◆ **WHAT THE TASK ASKS**
One figure is wanted here: how many lines in the entries hold the word "only".

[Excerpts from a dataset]
========================

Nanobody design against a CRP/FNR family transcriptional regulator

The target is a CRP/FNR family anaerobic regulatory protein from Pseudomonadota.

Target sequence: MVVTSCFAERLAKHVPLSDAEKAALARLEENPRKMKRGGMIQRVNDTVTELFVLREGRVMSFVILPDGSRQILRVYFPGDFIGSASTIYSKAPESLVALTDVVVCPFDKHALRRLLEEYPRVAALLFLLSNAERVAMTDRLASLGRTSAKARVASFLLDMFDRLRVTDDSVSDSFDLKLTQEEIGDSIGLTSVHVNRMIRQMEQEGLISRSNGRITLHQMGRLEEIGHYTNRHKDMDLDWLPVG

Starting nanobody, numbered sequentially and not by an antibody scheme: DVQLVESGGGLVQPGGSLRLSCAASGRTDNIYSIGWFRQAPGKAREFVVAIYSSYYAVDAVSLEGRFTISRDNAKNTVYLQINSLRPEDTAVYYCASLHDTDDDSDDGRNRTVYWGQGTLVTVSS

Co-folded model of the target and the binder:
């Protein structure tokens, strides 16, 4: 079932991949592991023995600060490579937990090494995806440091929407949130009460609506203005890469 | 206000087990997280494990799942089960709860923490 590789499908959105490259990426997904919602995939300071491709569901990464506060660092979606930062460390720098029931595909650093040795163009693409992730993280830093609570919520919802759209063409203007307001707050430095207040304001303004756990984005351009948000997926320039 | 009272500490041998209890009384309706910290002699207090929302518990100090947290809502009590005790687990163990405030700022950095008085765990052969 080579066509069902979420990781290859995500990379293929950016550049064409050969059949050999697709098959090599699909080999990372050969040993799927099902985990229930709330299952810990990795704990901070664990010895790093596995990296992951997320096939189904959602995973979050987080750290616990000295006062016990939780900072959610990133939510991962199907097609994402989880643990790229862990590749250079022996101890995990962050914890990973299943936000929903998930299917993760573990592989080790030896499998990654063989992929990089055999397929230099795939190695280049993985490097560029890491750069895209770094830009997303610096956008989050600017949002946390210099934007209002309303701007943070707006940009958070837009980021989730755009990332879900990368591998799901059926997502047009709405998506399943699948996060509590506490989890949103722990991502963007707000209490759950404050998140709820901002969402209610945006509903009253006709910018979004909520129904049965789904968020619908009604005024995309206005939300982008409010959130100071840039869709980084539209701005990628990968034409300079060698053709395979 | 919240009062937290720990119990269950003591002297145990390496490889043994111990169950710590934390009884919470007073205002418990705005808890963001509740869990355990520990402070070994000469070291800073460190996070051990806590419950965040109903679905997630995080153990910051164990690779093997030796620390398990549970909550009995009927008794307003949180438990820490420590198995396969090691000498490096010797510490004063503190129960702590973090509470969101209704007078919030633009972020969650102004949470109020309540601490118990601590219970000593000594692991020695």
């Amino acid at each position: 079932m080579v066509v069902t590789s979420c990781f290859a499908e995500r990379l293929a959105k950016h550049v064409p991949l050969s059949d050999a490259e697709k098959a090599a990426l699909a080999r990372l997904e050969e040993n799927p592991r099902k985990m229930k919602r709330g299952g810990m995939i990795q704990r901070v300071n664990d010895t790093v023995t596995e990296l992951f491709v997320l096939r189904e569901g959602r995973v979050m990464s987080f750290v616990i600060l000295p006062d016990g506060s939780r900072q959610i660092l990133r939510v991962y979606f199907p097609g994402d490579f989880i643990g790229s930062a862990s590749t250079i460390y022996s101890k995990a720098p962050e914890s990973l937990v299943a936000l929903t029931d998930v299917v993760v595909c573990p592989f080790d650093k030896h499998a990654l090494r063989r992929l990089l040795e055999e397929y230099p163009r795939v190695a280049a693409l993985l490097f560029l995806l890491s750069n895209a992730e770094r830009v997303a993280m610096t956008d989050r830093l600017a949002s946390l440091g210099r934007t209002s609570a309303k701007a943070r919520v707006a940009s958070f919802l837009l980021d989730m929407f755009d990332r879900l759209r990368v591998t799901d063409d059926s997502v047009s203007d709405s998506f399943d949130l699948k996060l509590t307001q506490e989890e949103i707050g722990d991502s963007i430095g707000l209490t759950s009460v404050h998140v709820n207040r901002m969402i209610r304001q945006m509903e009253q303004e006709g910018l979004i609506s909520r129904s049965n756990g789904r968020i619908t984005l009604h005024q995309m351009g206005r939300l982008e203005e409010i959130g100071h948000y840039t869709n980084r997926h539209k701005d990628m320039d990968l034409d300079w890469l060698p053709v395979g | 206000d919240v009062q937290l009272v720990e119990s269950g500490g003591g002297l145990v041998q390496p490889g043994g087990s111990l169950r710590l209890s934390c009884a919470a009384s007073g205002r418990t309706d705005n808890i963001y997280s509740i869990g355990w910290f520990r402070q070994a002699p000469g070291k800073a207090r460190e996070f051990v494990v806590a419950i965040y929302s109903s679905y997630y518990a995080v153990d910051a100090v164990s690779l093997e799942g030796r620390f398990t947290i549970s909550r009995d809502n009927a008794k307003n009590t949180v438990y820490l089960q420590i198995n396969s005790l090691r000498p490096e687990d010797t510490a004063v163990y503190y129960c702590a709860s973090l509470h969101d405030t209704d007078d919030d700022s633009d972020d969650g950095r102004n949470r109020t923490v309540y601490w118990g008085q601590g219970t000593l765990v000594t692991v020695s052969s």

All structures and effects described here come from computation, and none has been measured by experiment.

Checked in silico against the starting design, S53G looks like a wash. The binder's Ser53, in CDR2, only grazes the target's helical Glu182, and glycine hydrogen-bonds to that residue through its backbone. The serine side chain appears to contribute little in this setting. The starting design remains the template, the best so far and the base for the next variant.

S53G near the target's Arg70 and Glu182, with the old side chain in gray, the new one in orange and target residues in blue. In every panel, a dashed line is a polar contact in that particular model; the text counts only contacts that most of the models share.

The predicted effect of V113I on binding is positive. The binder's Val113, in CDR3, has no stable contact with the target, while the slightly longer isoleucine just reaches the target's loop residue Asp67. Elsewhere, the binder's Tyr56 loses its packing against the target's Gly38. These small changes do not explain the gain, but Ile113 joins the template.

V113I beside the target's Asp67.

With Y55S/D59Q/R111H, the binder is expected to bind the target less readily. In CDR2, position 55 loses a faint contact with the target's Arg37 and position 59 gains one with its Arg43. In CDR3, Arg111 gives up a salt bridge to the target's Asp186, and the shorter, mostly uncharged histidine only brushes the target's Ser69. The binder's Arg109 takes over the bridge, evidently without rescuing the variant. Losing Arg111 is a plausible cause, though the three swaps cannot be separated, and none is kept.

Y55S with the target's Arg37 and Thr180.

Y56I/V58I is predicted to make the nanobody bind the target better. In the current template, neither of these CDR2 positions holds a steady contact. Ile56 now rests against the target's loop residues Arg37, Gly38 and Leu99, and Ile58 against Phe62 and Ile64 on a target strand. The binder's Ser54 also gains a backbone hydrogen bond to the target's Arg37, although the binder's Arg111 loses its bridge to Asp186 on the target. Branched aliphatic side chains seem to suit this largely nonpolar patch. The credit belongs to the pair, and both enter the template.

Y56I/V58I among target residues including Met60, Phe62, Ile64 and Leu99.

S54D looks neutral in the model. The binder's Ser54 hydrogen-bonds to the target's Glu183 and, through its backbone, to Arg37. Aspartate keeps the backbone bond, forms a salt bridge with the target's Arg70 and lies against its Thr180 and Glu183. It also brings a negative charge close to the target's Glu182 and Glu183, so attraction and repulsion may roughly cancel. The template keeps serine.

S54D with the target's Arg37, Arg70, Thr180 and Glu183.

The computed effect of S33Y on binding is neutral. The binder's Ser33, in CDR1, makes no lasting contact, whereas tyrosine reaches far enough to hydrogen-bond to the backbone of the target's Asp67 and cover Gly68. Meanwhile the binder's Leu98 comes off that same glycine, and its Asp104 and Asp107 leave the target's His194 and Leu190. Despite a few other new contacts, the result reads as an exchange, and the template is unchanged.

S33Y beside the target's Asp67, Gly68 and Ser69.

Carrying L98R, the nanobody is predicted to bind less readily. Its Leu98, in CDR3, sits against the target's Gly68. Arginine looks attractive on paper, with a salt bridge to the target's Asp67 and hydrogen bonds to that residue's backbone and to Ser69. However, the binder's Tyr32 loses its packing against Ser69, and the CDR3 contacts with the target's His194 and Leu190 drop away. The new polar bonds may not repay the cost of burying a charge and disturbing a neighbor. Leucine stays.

========================

◆ **SOLVED EXERCISE**
3